Muscle Biopsy Could Help Secure MG Diagnosis for Unclear Cases
Patients without antibodies show buildup of certain immune proteins, lack of AChRs
Analyzing the motor end-plate (MEP) — the specialized muscle region that communicates with a nerve cell — using a muscle biopsy could help diagnose patients with myasthenia gravis (MG) who test negative for common disease-associated antibodies, a small study suggests.
Among patients with MG-like symptoms who were negative on standard tests, certain cellular features were observed in those ultimately found to have MG, but not those who ended up with a different diagnosis.
Specifically, MG patients showed a buildup of certain immune proteins and a lack of acetylcholine receptors (AChRs) at the MEP. About half of those ultimately diagnosed with MG had antibodies against AChRs that had clustered together at cell surfaces, which aren’t identified in standard tests.
“These results suggest the usefulness of MEP analysis of muscle biopsies in diagnosing immune-mediated MG … but, due to the invasiveness of the muscle biopsy procedure, clustered AChR [antibodies] should, if possible, be tested first,” the researchers wrote.
The study, “Motor end-plate analysis to diagnose immune-mediated myasthenia gravis in seronegative patients,” was published in the Journal of the Neurological Sciences.
MG is an autoimmune condition wherein self-reactive antibodies target the neuromuscular junction, where nerve cells and muscles communicate, leading to muscle weakness and wasting.
Because symptoms aren’t specific and can fluctuate, MG is typically diagnosed by the presence of disease-causing antibodies in the blood. These antibodies usually target AChRs, but less commonly attack a protein called muscle-specific kinase.
A repetitive nerve stimulation test can support an MG diagnosis. In it, doctors assess a nerve’s ability to transmit signals to a muscle. A hallmark of MG is when this capacity decreases with fatigue, known as the waning phenomenon.
Some patients may not exhibit these diagnostic markers, however, particularly those with ocular MG — a form of the condition wherein symptoms are restricted to the muscles controlling the eyes and eyelids. This makes a diagnosis more difficult.
Research suggests that a closer analysis of the MEP — the muscle “side” of the neuromuscular junction where AChRs reside — may reveal additional diagnostic markers.
Previous studies found that MEPs from patients positive for AChR antibodies had a low density of AChRs, as well as a buildup of C3, a protein of the complement system. The complement system is an immune signaling cascade that’s been implicated in inflammation and autoimmunity.
Making a diagnosis when typical MG antibodies are absent
The researchers sought to evaluate whether any of these changes could be observed in patients who tested negative for typical MG antibodies to help achieve a more definitive diagnosis.
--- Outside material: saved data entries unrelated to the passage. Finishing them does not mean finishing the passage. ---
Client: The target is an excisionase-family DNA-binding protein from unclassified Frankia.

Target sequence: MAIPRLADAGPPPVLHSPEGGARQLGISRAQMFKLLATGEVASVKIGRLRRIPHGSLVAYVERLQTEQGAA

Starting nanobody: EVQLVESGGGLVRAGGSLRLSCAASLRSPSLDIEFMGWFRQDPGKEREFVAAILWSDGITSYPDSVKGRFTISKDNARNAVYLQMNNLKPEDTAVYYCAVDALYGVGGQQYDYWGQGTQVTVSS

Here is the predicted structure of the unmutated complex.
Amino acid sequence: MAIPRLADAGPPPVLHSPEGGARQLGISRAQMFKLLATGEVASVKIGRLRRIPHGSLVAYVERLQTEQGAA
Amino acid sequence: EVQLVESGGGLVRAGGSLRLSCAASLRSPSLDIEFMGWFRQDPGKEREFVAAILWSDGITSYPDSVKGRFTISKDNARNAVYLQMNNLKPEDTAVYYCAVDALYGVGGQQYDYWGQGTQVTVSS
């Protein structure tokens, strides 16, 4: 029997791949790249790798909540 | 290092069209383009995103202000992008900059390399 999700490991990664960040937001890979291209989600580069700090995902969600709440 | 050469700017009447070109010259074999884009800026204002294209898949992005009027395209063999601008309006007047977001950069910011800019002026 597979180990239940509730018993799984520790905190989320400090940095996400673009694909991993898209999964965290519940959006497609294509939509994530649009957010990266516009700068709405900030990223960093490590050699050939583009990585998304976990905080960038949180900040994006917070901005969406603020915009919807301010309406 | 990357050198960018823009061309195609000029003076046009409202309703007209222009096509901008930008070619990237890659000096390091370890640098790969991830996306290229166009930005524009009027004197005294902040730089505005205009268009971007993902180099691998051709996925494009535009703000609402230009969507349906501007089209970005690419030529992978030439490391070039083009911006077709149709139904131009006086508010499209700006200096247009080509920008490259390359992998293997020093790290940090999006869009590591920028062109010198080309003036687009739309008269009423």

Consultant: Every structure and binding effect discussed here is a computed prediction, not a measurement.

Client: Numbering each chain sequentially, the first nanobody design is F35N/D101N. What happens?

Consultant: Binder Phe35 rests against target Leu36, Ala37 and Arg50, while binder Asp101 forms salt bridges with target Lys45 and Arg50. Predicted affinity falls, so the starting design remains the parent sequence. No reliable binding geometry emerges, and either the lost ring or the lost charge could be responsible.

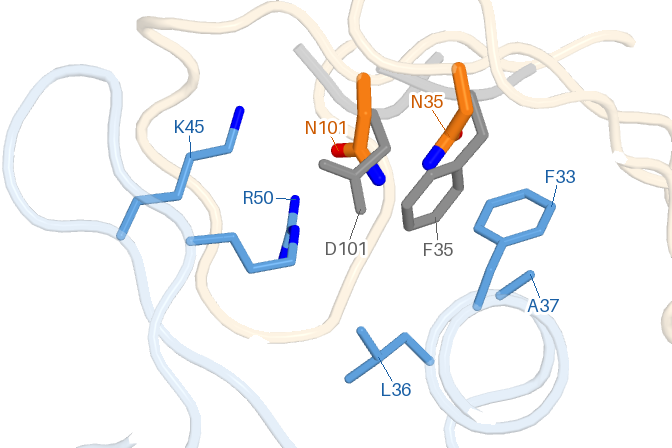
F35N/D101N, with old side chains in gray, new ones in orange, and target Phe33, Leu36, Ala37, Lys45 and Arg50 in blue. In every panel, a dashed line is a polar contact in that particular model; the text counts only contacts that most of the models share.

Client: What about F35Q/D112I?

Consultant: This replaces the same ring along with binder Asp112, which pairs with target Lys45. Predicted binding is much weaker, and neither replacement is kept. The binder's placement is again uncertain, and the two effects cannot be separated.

They looked for a certain type of AChR antibody that only binds to AChRs that have clustered together on cell surfaces, as seen at the neuromuscular junction. These antibodies aren’t captured by routine blood tests.
The study involved 20 people with myasthenia-like symptoms, defined as at least eye muscle weakness with muscle fatigue.
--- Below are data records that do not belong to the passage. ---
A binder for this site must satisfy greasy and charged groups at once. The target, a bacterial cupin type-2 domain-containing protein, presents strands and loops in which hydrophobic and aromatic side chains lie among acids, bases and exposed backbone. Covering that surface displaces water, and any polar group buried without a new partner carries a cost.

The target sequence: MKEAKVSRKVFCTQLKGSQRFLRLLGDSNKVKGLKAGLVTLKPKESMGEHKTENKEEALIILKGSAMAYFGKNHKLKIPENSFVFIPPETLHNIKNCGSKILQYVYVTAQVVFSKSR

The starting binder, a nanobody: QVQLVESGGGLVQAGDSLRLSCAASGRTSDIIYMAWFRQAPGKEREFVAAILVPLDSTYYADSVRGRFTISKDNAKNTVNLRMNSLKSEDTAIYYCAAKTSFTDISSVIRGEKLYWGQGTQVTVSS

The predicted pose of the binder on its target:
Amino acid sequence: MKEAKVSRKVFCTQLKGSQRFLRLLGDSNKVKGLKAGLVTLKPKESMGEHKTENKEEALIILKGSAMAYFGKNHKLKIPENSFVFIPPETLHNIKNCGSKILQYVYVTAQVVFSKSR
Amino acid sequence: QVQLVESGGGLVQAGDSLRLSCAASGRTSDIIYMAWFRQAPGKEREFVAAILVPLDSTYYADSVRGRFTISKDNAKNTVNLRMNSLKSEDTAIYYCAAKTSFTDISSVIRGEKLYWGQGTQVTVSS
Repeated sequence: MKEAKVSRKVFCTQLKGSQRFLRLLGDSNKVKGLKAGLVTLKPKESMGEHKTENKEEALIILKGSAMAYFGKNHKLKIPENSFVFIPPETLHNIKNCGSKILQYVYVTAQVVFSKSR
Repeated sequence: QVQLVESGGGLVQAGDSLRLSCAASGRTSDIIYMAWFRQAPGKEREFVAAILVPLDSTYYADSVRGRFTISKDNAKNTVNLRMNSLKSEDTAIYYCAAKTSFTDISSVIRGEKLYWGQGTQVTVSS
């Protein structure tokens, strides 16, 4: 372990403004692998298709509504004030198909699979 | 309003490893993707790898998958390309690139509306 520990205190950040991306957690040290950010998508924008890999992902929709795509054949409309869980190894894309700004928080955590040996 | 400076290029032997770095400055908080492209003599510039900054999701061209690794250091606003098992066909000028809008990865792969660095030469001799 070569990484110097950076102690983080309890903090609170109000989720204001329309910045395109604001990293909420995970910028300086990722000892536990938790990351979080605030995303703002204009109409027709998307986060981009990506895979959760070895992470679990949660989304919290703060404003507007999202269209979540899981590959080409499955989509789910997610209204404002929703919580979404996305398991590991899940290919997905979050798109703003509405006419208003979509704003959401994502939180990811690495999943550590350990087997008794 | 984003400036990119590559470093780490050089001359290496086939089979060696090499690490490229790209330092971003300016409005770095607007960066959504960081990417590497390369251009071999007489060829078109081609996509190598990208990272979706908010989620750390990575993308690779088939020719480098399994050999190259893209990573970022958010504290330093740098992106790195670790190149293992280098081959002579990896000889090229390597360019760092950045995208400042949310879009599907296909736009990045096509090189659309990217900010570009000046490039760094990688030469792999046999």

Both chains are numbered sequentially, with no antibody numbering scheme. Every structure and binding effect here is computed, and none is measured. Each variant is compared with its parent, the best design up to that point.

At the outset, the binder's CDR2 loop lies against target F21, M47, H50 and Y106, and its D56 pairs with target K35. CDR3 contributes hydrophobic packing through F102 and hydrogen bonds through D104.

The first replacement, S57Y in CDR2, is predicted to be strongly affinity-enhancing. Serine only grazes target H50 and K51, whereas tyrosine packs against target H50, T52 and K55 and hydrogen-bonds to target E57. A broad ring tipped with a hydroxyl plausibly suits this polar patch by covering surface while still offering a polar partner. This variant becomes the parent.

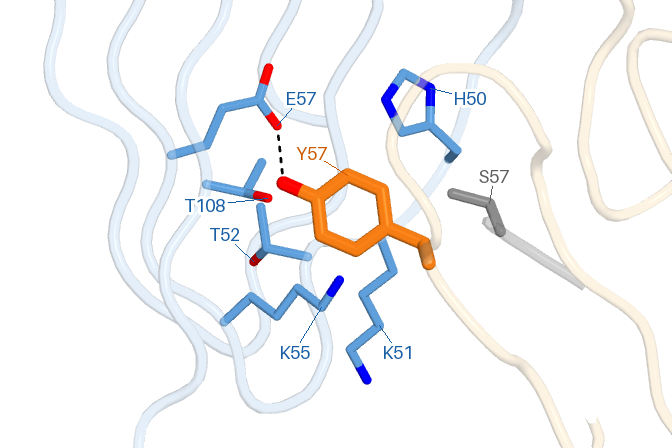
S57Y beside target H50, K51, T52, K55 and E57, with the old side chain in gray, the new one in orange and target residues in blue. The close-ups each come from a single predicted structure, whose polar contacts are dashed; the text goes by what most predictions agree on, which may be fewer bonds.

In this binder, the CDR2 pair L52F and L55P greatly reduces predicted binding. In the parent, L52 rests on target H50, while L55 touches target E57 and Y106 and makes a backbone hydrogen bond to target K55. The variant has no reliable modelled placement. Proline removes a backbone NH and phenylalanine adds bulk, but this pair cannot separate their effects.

All had a muscle biopsy at the researchers’ hospital in Japan between 1994 and 2015 after testing negative for MG antibodies and the waning phenomenon. Of these, 13 were women, with a mean age of 49 at symptom onset. Most patients (18) only had ocular symptoms, whereas two also had mild limb weakness.
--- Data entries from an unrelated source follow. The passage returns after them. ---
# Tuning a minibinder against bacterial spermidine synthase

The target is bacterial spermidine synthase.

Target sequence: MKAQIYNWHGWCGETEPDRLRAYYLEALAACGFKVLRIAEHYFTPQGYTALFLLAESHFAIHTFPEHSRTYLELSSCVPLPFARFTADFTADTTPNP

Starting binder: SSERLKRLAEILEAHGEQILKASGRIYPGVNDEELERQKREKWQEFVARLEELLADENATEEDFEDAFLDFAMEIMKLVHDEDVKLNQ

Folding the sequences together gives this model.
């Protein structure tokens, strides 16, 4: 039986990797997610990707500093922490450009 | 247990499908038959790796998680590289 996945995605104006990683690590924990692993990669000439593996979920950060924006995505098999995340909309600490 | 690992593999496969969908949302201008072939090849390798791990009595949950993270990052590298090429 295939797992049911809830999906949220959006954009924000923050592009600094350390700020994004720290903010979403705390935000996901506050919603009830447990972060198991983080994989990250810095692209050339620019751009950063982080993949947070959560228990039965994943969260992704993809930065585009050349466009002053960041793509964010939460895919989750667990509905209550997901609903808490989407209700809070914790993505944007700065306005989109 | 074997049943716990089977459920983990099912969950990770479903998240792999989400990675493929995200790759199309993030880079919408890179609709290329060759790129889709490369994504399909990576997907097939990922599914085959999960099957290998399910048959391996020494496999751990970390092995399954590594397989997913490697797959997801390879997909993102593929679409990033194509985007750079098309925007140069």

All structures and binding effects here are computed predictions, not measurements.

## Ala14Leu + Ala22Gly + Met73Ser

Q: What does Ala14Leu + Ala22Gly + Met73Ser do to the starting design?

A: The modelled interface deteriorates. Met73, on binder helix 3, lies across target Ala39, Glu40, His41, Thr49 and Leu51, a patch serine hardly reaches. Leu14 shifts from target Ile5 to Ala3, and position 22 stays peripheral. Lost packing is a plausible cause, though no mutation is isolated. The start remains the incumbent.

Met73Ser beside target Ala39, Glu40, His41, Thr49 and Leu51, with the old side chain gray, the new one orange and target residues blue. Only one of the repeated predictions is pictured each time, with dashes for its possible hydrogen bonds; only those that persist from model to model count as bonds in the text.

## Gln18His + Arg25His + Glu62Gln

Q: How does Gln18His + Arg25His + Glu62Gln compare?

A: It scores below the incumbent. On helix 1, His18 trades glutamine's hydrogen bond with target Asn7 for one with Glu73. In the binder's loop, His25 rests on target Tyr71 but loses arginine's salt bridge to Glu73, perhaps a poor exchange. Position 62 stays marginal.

Results showed five patients had C3 deposits at the MEP, four of whom also had reduced AChR densities — a finding similar to that seen in MG patients who are positive for AChR antibodies. The remaining 15 complement-negative patients didn’t show reductions in AChRs.
Clustered AChR antibodies were found in two of four people with complement deposition for whom data were available, and not in any without complement deposition.
During up to 10 years of follow-up, the five complement-positive patients developed ongoing MG symptoms and were determined to have immune-mediated MG. All responded to treatment.
All but one complement-negative patient were diagnosed with diseases other than MG. That patient later tested positive for AChR antibodies, when another biopsy revealed reduced AChR densities, complement deposits, and clustered AChR antibodies.
These findings suggest the “usefulness of MEP analysis and [cell-based analysis] for clustered AChR [antibodies] in diagnosing immune-mediated MG in patients with myasthenia-like symptoms,” the researchers wrote, noting “careful evaluation over time may help to provide a diagnosis for some cases.”